Polycomb-mediated silencing in neuroendocrine prostate cancer

Clermont, Pier-Luc; Lin, Dong; Crea, Francesco; Wu, Rebecca; Xue, Hui; Wang, Yuwei; Thu, Kelsie L; Lam, Wan L; Collins, Colin C; Wang, Yuzhuo and Helgason, Cheryl D (2015). Polycomb-mediated silencing in neuroendocrine prostate cancer. Clinical Epigenetics, 7(40)

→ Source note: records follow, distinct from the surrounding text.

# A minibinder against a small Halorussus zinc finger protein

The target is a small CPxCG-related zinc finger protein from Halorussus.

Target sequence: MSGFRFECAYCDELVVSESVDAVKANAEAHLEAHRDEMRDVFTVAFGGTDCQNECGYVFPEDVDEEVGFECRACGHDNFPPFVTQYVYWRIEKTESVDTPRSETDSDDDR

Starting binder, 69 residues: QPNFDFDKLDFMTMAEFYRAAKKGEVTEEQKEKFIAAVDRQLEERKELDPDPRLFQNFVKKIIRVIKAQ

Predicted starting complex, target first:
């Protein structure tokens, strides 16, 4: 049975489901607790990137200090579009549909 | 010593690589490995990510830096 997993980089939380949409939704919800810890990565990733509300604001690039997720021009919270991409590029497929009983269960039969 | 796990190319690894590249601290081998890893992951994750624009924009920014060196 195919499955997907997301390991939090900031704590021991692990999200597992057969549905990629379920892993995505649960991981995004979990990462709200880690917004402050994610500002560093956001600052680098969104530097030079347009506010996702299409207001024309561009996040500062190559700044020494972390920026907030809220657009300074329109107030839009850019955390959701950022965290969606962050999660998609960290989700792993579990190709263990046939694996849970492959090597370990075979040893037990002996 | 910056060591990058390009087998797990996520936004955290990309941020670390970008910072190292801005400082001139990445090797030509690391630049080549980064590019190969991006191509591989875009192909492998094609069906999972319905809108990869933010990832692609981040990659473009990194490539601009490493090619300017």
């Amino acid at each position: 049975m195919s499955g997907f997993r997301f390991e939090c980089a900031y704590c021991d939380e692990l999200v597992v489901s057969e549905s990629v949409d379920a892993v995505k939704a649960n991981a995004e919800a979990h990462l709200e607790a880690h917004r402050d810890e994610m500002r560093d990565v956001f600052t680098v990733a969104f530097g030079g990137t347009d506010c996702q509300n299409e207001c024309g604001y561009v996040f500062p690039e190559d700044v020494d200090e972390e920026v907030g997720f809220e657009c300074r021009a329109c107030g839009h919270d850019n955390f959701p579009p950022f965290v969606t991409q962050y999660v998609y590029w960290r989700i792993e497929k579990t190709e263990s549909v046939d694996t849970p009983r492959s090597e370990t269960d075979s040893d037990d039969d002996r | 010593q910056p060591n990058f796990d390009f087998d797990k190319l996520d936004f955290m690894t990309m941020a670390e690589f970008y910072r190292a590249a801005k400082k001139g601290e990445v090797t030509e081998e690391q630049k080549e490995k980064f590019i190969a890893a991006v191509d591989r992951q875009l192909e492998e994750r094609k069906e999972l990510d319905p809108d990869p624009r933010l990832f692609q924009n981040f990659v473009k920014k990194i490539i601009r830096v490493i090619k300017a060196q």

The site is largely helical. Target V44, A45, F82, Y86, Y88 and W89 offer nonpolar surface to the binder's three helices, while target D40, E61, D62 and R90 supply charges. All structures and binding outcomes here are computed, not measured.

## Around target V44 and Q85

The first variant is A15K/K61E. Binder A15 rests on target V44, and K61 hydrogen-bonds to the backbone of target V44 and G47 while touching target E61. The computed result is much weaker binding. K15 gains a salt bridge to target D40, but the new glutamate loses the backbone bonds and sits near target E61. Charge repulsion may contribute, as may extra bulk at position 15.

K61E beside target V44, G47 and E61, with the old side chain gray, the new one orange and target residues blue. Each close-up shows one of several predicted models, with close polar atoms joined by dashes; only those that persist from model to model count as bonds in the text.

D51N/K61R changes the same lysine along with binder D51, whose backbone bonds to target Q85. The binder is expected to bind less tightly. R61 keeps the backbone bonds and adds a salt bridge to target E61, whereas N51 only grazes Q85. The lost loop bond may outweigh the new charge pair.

DOI: https://doi.org/10.1186/s13148-015-0074-4

Abstract

BACKGROUND:
Neuroendocrine prostate cancer (NEPC) is a highly aggressive subtype of prostate cancer (PCa) for which the median survival remains less than a year. Current treatments are only palliative in nature, and the lack of suitable pre-clinical models has hampered previous efforts to develop novel therapeutic strategies. Addressing this need, we have recently established the first in vivo model of complete neuroendocrine transdifferentiation using patient-derived xenografts. Few genetic differences were observed between parental PCa and relapsed NEPC, suggesting that NEPC likely results from alterations that are epigenetic in nature. Thus, we sought to identify targetable epigenetic regulators whose expression was elevated in NEPC using genome-wide profiling of patient-derived xenografts and clinical samples.
RESULTS:
Our data indicate that multiple members of the polycomb group (PcG) family of transcriptional repressors were selectively upregulated in NEPC. Notably, CBX2 and EZH2 were consistently the most highly overexpressed epigenetic regulators across multiple datasets from clinical and xenograft tumor tissues. Given the striking upregulation of PcG genes and other transcriptional repressors, we derived a 185-gene list termed 'neuroendocrine-associated repression signature' (NEARS) by overlapping transcripts downregulated across multiple in vivo NEPC models. In line with the striking upregulation of PcG family members, NEARS was preferentially enriched with PcG target genes, suggesting a driving role for PcG silencing in NEPC. Importantly, NEARS was significantly associated with high-grade tumors, metastatic progression, and poor outcome in multiple clinical datasets, consistent with extensive literature linking PcG genes and aggressive disease progression.
CONCLUSIONS:
We have explored the epigenetic landscape of NEPC and provided evidence of increased PcG-mediated silencing associated with aberrant transcriptional regulation of key differentiation genes. Our results position CBX2 and EZH2 as potential therapeutic targets in NEPC, providing opportunities to explore novel strategies aimed at reversing epigenetic alterations driving this lethal disease.